Items from a dataset:
* * * * *

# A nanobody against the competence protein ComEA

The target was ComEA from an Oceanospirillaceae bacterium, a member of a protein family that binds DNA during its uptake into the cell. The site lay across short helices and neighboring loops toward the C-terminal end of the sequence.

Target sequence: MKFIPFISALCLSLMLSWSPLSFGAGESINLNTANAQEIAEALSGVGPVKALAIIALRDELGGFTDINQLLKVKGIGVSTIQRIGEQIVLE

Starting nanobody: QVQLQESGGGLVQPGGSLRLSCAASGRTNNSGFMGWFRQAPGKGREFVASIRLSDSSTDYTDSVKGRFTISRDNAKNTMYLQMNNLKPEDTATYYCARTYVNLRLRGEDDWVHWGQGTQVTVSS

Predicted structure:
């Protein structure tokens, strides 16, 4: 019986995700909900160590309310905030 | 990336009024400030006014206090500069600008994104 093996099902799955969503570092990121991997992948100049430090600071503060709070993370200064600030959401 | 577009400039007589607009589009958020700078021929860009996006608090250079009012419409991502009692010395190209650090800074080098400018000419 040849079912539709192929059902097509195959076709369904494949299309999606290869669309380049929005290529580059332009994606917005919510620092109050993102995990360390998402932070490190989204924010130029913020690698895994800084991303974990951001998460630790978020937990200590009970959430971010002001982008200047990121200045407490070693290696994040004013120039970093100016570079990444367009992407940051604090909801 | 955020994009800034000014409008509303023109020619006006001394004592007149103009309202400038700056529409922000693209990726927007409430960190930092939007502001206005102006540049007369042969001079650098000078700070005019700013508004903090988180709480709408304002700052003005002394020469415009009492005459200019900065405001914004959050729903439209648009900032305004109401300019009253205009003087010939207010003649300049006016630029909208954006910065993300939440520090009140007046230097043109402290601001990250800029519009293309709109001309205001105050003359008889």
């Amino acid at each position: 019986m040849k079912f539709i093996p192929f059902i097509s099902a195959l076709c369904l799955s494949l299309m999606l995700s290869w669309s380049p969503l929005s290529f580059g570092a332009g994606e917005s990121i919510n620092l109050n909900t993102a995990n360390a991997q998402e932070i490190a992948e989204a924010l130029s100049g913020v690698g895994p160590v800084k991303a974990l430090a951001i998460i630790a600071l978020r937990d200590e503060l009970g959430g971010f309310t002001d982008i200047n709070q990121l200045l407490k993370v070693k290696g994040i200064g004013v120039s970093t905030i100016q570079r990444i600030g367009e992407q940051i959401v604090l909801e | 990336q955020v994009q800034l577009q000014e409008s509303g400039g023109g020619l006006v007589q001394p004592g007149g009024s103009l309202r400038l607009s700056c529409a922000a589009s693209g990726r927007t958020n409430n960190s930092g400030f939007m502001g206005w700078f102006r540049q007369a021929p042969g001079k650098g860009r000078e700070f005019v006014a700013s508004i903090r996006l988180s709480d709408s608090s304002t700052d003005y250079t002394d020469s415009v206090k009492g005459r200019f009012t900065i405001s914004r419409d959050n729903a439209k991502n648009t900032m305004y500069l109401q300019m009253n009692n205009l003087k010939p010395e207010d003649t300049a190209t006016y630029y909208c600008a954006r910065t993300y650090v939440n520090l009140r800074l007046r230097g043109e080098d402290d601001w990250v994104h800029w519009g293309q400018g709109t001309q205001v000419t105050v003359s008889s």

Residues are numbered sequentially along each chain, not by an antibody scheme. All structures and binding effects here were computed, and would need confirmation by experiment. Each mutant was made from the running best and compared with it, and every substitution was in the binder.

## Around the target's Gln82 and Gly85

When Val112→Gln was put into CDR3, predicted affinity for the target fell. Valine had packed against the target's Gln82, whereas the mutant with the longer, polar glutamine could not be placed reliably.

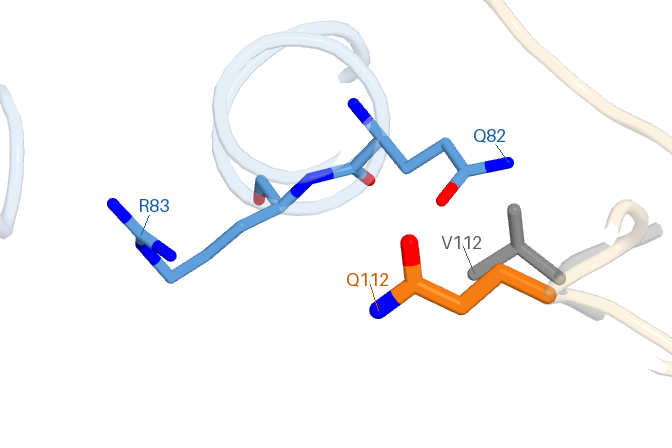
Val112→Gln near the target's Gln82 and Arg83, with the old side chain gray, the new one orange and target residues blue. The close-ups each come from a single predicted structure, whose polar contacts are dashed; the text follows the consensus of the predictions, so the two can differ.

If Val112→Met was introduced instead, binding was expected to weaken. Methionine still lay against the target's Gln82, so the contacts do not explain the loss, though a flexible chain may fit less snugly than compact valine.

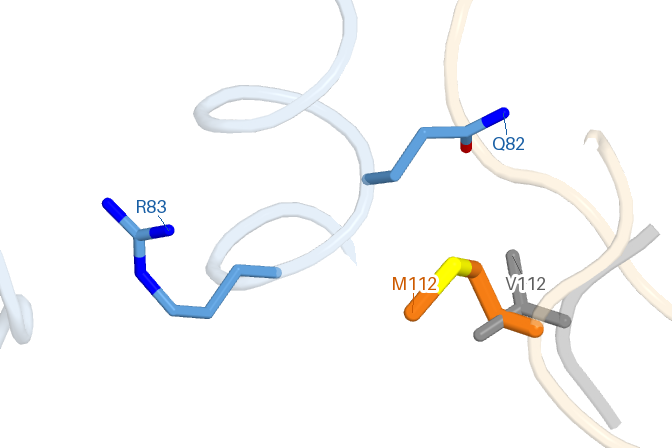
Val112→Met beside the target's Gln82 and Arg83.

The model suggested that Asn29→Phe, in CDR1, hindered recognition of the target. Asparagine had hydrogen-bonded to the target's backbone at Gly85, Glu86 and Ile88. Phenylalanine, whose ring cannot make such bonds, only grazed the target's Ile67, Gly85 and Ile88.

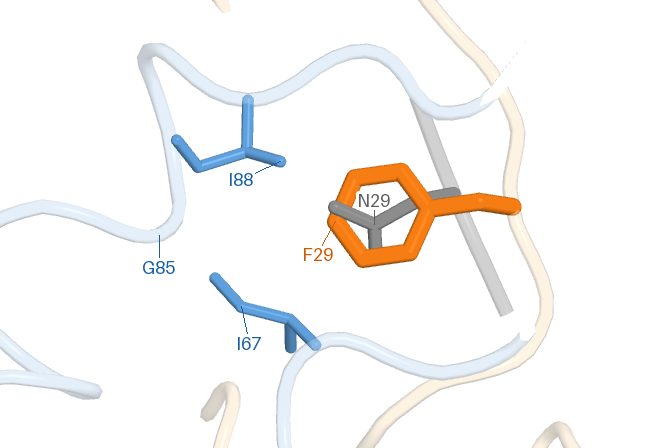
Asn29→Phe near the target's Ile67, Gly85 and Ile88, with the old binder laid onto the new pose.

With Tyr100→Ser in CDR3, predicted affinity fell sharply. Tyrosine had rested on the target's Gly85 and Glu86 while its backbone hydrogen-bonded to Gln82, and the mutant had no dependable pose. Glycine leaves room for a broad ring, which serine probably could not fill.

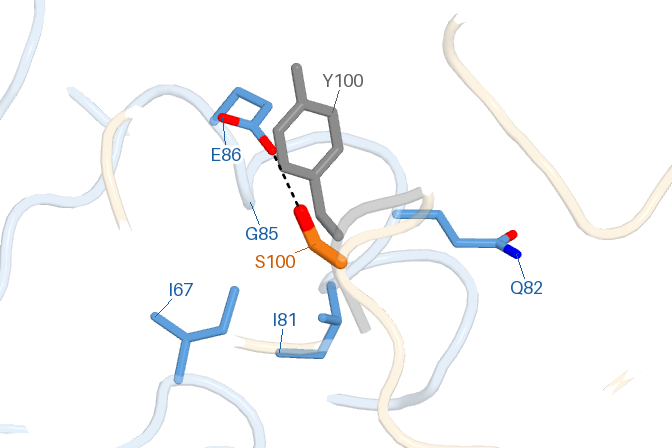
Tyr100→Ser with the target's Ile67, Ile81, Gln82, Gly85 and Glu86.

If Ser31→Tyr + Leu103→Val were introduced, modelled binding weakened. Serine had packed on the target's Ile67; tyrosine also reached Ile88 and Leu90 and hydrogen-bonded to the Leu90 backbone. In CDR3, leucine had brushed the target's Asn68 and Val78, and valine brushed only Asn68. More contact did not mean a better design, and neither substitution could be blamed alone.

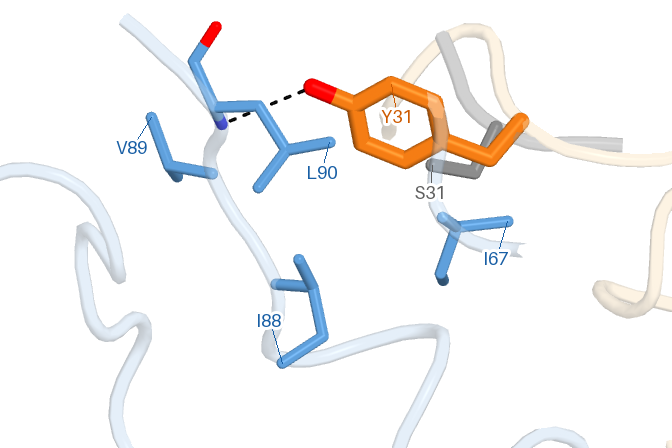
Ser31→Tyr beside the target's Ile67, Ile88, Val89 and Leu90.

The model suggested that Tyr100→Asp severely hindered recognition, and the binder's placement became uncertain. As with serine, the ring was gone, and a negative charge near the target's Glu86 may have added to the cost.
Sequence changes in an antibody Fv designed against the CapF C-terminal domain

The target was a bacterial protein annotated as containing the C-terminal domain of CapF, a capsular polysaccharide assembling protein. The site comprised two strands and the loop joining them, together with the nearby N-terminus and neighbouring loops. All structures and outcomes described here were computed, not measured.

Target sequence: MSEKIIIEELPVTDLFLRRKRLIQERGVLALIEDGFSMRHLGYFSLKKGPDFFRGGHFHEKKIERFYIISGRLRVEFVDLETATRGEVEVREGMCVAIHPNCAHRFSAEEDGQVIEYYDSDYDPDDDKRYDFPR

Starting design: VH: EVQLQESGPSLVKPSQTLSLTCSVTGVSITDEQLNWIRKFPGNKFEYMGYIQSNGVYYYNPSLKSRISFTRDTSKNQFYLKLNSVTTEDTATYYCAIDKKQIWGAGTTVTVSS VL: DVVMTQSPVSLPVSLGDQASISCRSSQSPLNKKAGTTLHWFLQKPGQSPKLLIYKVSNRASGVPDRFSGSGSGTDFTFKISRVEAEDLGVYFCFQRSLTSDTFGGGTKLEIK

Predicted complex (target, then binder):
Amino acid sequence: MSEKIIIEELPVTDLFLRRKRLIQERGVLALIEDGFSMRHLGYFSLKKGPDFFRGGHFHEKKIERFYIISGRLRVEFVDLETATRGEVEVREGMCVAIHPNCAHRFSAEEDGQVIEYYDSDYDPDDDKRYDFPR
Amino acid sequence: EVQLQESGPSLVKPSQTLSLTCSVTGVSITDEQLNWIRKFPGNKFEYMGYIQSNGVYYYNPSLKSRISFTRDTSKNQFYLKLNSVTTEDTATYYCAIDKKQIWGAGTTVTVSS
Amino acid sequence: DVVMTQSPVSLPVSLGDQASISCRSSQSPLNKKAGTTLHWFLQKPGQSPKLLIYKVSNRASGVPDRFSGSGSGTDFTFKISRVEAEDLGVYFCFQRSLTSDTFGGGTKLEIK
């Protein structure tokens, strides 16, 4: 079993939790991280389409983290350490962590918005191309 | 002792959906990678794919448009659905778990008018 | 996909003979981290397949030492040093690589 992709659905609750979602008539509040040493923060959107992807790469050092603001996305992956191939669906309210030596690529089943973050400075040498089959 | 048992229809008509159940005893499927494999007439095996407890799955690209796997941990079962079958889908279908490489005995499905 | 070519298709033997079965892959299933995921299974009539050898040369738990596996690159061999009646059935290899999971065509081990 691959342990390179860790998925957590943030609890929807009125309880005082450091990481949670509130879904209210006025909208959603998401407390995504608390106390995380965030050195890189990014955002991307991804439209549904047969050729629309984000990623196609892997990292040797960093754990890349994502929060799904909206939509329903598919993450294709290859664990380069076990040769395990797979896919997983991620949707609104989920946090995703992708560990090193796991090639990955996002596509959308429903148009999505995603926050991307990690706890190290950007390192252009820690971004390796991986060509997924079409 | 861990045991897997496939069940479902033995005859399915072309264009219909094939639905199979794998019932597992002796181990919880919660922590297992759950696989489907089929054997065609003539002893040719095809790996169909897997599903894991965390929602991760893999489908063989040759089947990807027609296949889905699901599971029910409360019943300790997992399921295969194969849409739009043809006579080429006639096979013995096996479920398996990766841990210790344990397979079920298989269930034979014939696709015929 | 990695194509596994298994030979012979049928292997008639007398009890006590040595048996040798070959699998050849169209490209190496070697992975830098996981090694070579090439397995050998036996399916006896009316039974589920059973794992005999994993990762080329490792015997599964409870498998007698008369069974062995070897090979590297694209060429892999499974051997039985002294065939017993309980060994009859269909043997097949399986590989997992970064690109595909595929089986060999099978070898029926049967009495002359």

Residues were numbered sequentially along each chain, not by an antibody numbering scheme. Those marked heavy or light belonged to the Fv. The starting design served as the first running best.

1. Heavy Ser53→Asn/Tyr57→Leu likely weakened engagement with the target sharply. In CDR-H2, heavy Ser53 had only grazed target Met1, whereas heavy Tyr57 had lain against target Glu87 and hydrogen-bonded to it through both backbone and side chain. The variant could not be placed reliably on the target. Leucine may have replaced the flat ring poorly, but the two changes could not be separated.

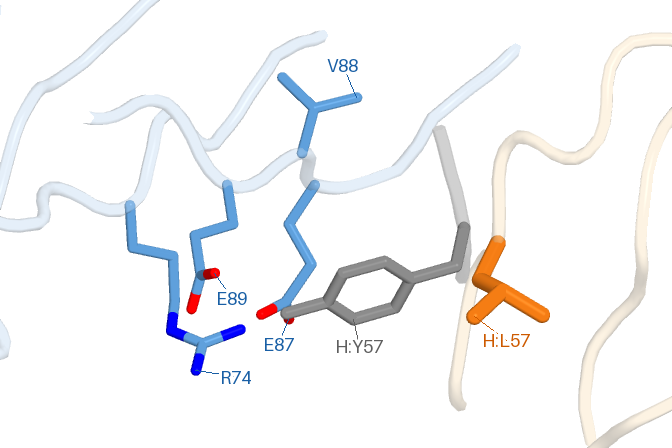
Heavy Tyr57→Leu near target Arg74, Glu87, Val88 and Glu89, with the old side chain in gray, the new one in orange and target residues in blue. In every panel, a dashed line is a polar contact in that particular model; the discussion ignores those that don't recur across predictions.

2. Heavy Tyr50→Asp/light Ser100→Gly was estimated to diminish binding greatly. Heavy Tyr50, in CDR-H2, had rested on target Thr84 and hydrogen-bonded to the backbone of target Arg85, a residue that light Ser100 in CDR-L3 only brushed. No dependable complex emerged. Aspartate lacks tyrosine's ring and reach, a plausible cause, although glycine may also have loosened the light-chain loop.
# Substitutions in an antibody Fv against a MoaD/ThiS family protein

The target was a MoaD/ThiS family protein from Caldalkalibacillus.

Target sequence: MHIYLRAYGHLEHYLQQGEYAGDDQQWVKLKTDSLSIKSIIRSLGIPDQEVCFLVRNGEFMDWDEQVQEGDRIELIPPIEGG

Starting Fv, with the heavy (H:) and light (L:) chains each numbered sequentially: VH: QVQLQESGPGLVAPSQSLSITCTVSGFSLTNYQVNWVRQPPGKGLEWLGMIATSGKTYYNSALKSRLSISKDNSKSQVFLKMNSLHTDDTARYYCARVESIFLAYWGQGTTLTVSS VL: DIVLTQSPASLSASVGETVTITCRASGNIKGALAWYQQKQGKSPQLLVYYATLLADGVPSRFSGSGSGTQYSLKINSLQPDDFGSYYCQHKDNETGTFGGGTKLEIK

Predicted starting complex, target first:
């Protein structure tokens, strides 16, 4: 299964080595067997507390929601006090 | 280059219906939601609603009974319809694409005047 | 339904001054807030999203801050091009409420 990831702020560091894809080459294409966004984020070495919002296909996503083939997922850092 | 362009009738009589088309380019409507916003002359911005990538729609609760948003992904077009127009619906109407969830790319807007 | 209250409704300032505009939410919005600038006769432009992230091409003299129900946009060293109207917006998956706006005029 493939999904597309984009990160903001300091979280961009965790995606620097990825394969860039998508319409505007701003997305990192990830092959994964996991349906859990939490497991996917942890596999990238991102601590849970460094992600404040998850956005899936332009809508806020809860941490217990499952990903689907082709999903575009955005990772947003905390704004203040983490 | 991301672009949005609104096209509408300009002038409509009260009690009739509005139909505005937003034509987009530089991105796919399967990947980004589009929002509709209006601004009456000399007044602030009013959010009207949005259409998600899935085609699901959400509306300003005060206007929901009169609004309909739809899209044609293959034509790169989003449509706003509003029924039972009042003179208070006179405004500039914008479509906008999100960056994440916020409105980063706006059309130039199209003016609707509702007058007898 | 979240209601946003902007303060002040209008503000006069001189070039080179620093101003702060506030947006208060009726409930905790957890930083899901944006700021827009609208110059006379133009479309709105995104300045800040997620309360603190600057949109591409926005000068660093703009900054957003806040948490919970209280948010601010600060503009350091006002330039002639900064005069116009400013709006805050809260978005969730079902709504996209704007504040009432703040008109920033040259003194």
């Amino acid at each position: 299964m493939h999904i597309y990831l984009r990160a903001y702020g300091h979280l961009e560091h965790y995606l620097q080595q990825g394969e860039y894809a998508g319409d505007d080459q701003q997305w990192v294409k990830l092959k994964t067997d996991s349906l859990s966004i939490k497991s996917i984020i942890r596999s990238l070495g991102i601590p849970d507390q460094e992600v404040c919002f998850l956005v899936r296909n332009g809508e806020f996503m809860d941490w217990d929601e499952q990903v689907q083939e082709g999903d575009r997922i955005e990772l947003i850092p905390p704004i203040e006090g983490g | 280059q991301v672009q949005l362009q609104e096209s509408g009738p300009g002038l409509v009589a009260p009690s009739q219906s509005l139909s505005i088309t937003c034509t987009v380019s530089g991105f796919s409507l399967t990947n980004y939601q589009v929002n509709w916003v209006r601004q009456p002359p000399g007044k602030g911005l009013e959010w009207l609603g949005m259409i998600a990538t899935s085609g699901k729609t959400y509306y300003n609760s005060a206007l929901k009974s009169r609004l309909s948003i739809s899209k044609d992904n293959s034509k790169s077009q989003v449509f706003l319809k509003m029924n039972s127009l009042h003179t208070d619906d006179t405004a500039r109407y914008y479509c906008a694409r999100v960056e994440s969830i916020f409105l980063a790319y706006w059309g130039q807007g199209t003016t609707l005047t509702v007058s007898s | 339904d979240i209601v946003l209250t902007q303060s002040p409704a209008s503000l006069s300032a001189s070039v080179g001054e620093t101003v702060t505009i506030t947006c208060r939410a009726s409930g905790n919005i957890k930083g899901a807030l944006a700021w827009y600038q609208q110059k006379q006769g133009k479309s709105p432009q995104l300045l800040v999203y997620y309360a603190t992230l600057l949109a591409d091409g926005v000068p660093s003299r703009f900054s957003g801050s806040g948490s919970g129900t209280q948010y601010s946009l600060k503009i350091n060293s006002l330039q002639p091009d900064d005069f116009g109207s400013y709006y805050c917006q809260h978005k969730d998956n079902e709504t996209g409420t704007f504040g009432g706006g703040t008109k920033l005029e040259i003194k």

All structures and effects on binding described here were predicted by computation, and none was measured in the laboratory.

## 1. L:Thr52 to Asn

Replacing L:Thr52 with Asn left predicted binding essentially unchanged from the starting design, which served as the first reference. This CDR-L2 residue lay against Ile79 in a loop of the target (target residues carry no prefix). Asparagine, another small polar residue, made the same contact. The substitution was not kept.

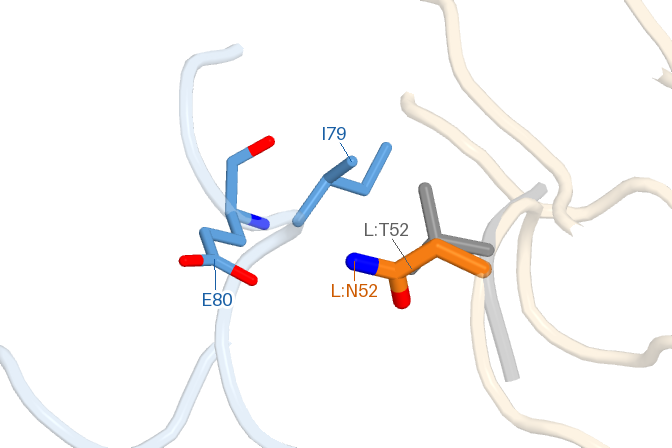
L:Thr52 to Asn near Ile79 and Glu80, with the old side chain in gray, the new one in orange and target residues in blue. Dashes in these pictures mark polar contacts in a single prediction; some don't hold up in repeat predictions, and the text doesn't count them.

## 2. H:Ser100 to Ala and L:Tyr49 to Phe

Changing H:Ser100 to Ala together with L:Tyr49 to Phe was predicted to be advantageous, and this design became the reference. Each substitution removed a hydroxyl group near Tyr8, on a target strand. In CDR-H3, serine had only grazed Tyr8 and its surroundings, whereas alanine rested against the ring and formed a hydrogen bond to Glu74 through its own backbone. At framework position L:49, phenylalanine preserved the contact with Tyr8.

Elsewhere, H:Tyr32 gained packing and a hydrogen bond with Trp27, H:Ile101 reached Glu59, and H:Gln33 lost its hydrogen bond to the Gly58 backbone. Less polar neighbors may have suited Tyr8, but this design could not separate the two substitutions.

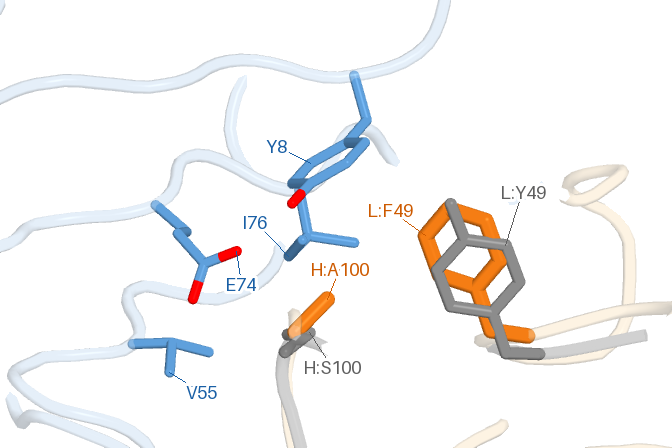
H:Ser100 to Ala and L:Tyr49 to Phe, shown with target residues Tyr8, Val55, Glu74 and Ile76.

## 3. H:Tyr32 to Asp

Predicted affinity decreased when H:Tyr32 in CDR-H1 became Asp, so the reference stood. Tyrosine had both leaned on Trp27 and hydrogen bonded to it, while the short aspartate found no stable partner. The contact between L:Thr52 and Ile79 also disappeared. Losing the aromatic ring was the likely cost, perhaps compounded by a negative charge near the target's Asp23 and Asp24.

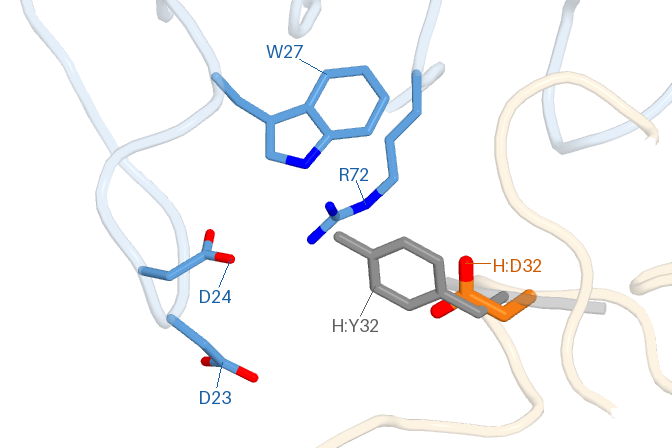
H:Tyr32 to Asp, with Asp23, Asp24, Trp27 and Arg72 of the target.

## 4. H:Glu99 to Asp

* * * * *

● WORK ITEM
Only one stretch of the entries above is wanted: the lines from the one containing "# Substitutions in" through the one containing "Predicted starting complex, target". Please reproduce it exactly.

● ANSWER SPACE
# Substitutions in an antibody Fv against a MoaD/ThiS family protein

The target was a MoaD/ThiS family protein from Caldalkalibacillus.

Target sequence: MHIYLRAYGHLEHYLQQGEYAGDDQQWVKLKTDSLSIKSIIRSLGIPDQEVCFLVRNGEFMDWDEQVQEGDRIELIPPIEGG

Starting Fv, with the heavy (H:) and light (L:) chains each numbered sequentially: VH: QVQLQESGPGLVAPSQSLSITCTVSGFSLTNYQVNWVRQPPGKGLEWLGMIATSGKTYYNSALKSRLSISKDNSKSQVFLKMNSLHTDDTARYYCARVESIFLAYWGQGTTLTVSS VL: DIVLTQSPASLSASVGETVTITCRASGNIKGALAWYQQKQGKSPQLLVYYATLLADGVPSRFSGSGSGTQYSLKINSLQPDDFGSYYCQHKDNETGTFGGGTKLEIK

Predicted starting complex, target first:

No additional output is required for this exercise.